Sabtu, 11 Juni 2016

USD/JPY – Onward Towards 2013 Highs But Japan Economic Woes Remain

USD/JPY – Onward Towards 2013 Highs But Japan Economic Woes Remain

USD / JPY breached 103.0 yesterday following rumors that the BOJ will be looking to increase current stimulus . Governor Kuroda was seen yesterday, saying that the central bank will maintain its commitment to achieve the inflation target of 2% in 2 years, fueling speculation that BOJ may even go beyond the purchase of Japanese government bonds (JGBs) and buy riskier products such as marketing actions related funds to achieve its objective. How this will benefit Japanese economy is a huge question mark, like the purchase of products linked to the stock market will drive prices higher assets - BOJ may give the 2% inflation, he really wants. However, how this will then inspire highest production / consumption that is necessary to drive the Japanese economy is sketchy.

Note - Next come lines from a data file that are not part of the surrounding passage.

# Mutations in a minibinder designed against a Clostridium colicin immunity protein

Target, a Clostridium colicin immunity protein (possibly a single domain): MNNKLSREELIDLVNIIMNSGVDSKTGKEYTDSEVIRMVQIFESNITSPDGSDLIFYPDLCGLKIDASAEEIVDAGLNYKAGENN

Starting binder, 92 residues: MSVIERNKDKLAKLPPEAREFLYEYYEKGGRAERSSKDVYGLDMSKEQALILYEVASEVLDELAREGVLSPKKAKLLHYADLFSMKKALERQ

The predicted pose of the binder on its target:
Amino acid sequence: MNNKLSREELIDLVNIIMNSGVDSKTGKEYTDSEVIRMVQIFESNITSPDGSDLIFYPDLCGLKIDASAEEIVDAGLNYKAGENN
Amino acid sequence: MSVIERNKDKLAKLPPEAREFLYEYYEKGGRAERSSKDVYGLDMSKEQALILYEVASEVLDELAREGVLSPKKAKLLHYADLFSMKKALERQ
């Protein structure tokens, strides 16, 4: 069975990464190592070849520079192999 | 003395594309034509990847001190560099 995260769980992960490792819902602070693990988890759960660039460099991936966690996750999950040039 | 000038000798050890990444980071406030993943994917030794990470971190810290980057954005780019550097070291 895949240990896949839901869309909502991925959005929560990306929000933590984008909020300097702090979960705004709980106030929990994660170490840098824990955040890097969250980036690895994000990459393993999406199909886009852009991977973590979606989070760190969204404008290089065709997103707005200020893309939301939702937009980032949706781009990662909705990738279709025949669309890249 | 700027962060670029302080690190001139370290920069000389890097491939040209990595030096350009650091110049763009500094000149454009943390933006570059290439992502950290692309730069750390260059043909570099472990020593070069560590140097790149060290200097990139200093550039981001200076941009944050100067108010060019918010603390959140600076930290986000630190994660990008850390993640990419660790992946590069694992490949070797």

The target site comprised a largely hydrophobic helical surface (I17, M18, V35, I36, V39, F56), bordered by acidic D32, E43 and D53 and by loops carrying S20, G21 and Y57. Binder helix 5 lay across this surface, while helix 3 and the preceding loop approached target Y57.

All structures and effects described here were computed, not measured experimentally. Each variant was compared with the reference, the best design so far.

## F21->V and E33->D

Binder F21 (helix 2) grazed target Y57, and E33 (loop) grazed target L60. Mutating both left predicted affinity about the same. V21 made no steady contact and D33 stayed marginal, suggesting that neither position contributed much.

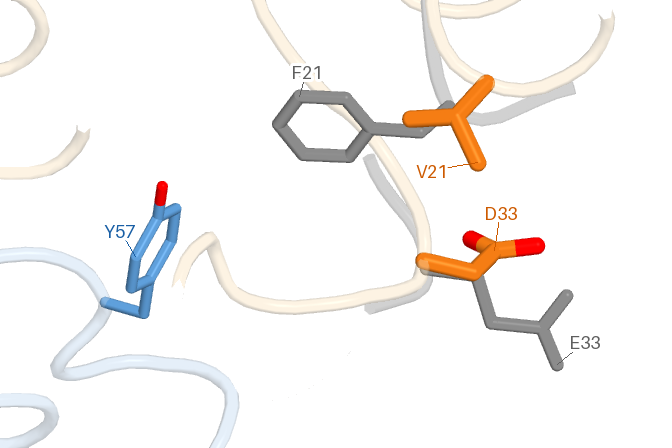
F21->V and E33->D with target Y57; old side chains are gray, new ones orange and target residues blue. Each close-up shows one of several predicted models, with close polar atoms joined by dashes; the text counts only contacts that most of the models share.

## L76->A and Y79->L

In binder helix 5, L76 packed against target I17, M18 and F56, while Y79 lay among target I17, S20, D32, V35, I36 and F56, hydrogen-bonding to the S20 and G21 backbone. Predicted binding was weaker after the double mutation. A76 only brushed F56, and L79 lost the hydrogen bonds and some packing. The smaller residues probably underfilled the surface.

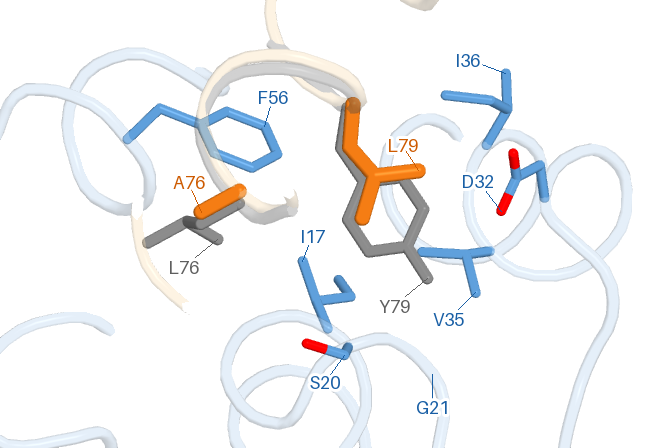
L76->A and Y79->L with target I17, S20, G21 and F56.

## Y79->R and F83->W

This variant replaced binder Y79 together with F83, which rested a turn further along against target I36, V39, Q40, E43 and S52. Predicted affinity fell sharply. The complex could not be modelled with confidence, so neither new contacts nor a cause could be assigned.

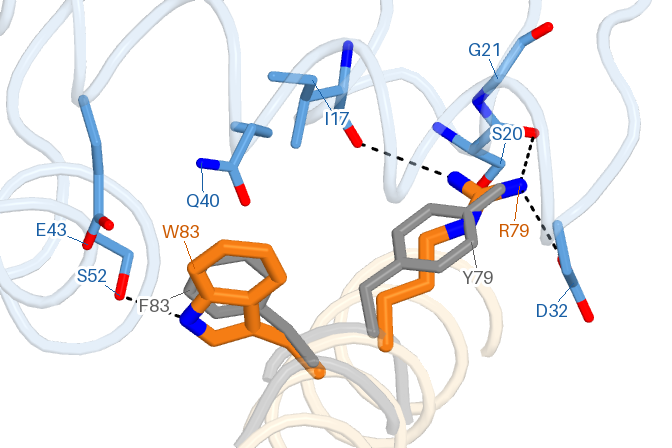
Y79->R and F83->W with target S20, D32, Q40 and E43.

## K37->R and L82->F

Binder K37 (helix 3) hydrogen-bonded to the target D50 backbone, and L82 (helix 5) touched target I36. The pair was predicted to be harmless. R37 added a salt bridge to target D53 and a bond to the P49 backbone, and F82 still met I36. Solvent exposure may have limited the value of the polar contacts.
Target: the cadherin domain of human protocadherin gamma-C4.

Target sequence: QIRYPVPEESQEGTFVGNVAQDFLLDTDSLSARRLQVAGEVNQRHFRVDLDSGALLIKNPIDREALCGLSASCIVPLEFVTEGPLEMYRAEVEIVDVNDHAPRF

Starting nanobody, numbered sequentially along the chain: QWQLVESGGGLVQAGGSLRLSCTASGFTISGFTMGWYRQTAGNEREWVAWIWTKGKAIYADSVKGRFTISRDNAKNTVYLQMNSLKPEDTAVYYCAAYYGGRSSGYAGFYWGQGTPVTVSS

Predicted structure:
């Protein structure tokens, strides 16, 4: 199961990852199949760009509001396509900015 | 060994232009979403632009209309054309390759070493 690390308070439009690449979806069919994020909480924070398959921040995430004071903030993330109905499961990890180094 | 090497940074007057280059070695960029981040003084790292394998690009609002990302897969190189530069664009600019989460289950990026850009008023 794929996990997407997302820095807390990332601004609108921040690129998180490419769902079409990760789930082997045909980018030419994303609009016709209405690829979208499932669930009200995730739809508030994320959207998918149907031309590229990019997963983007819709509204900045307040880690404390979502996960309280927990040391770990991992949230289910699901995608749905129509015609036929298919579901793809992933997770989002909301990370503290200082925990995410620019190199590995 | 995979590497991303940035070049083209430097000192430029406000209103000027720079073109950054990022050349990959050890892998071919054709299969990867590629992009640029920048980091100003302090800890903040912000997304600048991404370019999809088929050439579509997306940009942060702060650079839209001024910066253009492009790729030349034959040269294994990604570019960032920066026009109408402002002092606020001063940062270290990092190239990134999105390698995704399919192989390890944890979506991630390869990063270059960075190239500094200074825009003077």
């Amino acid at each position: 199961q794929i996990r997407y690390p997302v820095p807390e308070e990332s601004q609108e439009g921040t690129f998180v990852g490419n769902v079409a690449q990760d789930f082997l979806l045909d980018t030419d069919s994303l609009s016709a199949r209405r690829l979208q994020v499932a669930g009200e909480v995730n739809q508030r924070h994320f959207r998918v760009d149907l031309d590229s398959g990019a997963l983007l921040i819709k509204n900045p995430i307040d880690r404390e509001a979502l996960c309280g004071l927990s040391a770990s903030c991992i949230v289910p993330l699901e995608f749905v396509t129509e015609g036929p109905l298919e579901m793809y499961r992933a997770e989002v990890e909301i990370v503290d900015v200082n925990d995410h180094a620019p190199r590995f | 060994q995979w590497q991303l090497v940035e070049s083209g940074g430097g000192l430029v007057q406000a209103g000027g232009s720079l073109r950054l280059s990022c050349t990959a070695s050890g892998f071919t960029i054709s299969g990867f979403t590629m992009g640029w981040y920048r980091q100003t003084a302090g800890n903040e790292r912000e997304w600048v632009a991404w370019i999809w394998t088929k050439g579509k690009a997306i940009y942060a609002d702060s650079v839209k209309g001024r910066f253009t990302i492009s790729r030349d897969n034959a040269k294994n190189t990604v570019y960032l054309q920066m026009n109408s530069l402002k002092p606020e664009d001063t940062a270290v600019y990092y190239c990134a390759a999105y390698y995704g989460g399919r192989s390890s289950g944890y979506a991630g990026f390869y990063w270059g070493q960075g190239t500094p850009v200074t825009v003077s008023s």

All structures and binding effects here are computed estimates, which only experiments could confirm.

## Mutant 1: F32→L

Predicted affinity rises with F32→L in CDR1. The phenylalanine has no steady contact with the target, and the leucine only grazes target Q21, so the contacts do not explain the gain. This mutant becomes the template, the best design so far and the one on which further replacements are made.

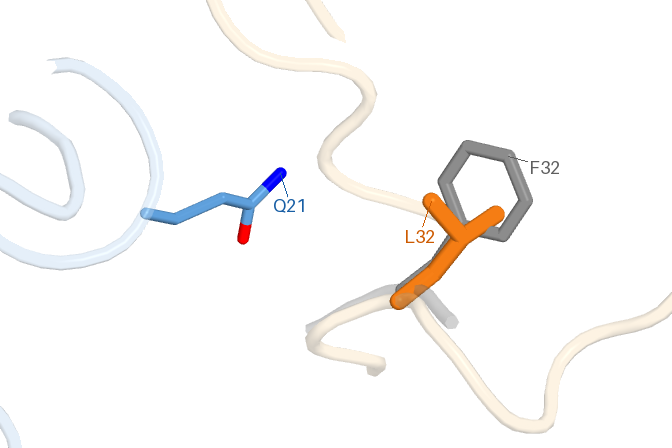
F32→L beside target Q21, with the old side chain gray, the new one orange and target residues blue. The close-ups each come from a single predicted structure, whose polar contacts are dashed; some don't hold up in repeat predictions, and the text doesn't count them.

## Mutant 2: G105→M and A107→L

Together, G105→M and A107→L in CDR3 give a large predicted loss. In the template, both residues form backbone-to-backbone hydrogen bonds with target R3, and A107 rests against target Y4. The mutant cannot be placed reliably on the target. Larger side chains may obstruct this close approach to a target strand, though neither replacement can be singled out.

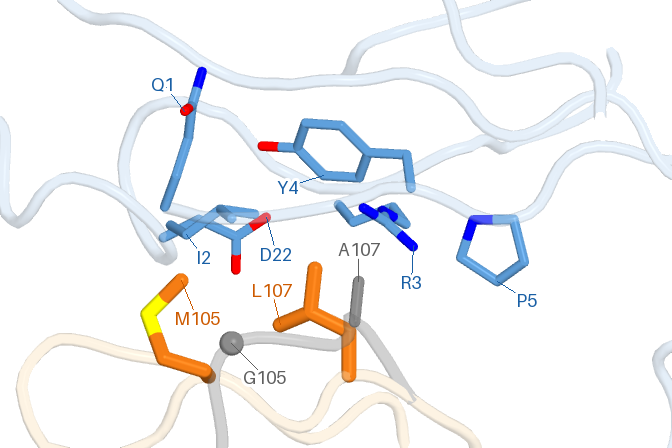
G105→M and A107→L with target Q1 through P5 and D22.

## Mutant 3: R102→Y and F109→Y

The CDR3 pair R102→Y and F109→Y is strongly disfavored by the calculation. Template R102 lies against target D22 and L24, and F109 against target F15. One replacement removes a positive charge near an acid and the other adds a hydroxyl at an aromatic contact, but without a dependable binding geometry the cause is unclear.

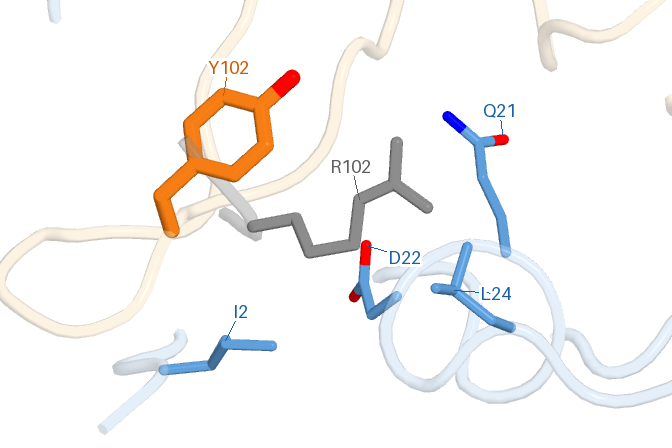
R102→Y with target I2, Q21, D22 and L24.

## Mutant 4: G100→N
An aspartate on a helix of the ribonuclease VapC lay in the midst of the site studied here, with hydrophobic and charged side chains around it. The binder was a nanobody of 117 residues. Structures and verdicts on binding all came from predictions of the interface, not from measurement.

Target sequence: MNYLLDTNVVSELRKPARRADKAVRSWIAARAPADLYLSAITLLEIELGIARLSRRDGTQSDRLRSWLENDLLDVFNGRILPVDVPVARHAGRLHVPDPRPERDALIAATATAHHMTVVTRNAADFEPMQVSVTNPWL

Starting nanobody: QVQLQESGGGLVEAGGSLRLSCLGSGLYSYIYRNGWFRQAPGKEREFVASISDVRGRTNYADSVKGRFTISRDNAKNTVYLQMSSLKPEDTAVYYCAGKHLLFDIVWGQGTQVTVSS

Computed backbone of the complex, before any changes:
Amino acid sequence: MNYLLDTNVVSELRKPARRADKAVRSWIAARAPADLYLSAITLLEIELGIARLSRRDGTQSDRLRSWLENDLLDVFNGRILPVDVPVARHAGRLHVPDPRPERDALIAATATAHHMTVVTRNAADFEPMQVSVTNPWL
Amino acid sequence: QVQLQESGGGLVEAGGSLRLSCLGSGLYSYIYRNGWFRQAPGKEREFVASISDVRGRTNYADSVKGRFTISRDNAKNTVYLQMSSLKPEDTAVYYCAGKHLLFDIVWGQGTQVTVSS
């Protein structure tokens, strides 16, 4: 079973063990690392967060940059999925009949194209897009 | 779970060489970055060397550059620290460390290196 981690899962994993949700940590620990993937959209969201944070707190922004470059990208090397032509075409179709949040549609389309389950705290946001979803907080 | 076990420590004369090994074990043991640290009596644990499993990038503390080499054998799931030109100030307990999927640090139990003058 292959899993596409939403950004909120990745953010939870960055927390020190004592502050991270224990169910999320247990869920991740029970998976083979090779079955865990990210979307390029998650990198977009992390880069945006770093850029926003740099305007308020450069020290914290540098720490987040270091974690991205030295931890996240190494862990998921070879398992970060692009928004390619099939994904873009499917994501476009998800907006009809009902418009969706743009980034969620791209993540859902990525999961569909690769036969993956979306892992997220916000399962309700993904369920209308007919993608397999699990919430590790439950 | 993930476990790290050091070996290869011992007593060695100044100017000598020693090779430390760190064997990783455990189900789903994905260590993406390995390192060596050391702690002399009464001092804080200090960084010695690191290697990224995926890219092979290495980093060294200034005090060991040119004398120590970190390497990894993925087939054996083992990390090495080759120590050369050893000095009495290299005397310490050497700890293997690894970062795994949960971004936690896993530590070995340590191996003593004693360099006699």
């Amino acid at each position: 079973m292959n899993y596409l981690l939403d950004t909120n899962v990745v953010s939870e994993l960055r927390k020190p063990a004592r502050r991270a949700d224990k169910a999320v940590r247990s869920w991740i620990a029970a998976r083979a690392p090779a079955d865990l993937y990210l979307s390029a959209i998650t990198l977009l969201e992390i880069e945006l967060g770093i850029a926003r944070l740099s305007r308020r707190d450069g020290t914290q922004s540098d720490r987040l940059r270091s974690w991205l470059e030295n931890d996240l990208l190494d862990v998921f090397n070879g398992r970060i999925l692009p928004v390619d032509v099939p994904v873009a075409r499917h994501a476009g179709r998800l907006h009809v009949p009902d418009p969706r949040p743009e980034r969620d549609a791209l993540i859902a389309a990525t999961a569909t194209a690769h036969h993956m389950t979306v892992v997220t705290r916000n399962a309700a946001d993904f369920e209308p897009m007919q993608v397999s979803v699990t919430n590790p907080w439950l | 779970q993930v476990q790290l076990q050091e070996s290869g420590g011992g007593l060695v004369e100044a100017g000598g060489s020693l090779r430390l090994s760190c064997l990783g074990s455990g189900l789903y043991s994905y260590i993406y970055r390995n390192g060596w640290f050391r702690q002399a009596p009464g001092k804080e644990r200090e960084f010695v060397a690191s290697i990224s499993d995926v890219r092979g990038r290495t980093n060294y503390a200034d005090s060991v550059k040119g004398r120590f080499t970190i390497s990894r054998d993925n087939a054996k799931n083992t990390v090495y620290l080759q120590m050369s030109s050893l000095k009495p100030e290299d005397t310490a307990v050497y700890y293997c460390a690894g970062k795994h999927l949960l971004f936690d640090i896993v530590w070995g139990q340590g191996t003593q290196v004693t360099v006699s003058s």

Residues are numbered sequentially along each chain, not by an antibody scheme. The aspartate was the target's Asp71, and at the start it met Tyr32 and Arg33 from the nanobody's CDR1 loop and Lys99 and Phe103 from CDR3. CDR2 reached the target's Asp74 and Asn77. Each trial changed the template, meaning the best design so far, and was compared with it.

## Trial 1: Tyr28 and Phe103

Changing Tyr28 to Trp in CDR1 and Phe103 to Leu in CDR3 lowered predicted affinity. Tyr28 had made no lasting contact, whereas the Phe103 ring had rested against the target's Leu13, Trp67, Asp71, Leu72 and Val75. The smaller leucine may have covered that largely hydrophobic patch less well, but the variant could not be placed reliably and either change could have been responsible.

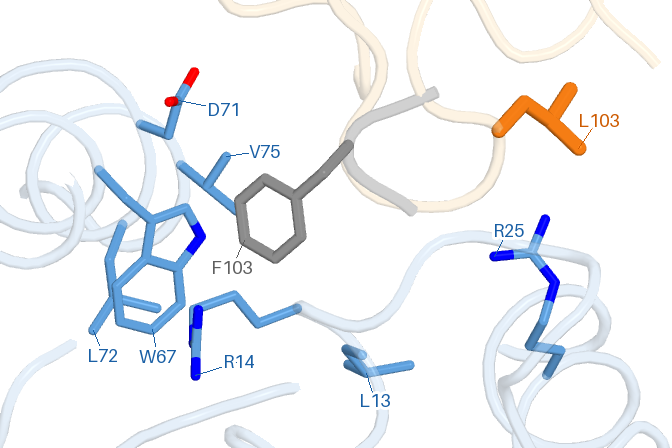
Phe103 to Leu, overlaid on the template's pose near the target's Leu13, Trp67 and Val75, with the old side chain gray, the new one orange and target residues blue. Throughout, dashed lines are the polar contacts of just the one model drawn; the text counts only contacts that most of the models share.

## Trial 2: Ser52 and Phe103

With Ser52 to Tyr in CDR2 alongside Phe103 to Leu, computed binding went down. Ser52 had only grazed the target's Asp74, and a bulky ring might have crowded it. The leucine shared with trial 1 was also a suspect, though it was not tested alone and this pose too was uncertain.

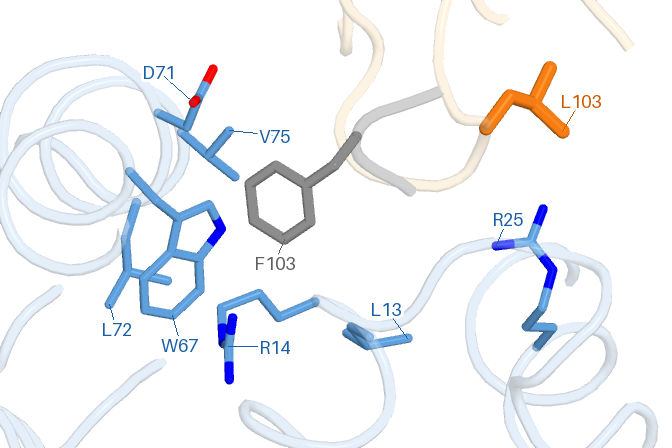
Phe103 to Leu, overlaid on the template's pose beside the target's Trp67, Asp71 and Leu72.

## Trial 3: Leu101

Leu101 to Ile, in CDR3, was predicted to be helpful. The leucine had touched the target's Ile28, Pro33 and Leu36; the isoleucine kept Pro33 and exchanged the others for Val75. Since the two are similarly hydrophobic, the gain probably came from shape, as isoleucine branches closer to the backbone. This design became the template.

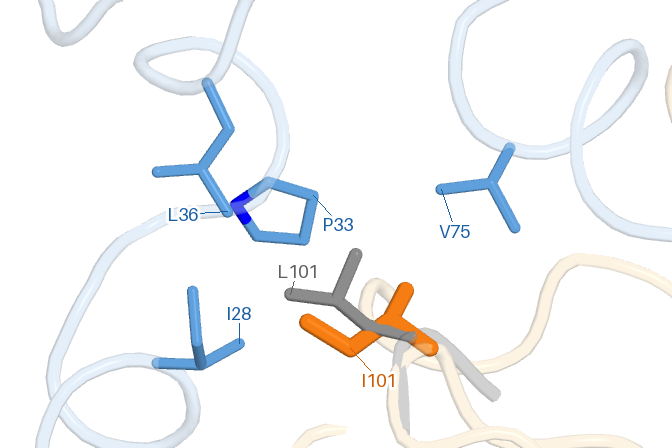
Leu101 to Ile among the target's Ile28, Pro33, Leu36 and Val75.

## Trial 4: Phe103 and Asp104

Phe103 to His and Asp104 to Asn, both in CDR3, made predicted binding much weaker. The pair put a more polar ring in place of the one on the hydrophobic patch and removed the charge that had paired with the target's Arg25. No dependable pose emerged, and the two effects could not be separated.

Share price inflation (besides Nikkei 225 is currently higher at 6 months) does not mean anything, and Japan should have already learned this lesson from the US, where the term "QE" was born. US stock prices are at record levels, but unemployment rates remain high, with the economy still about 1.1 million jobs lower than pre crisis days. Similarly, additional QE (nicknamed JQE2) BOJ will shave off some unemployment problems and the current level of consumption slowdown of Japan. Yen has indeed weakened because of the artificial liquidity in the market, but there is some evidence that consumers consume less because of inflated prices in the F & B industry - the opposite of what BOJ wants :. Full recovery of the Japanese economy

Therefore, Japanese equities are in a very precarious scenario, and we could see prices fall like a house of cards if BOJ does not address the underlying problems of economy directly. Currently prices remain buoyant and in fact largely bullish due to the fact that the Bank of Japan injected liquidity with the promise to buy more stocks indirectly (through funds related to trading). Take that away, and we are back to levels that the Japanese economy and profitability of global pre-intervetion business (without additional revenues from exports due to weaker yen) has not increased much.

Yen What then?

This is a more delicate matter in the long run. the current weak yen can be attributed to the additional liquidity BOJ, but one can not ignore the fact that the need for a safe haven currency in 2013 has been on the decline with the global stock market is going strong. The "Fear Index" Vix is ​​also close lower pre 07, lending strength to this claim. In addition, USD has strengthened significantly and is expected to further strengthen the Fed should gradually reduce QE purchases in 2014. As a result, USD / JPY uptrend will remain without BOJ action.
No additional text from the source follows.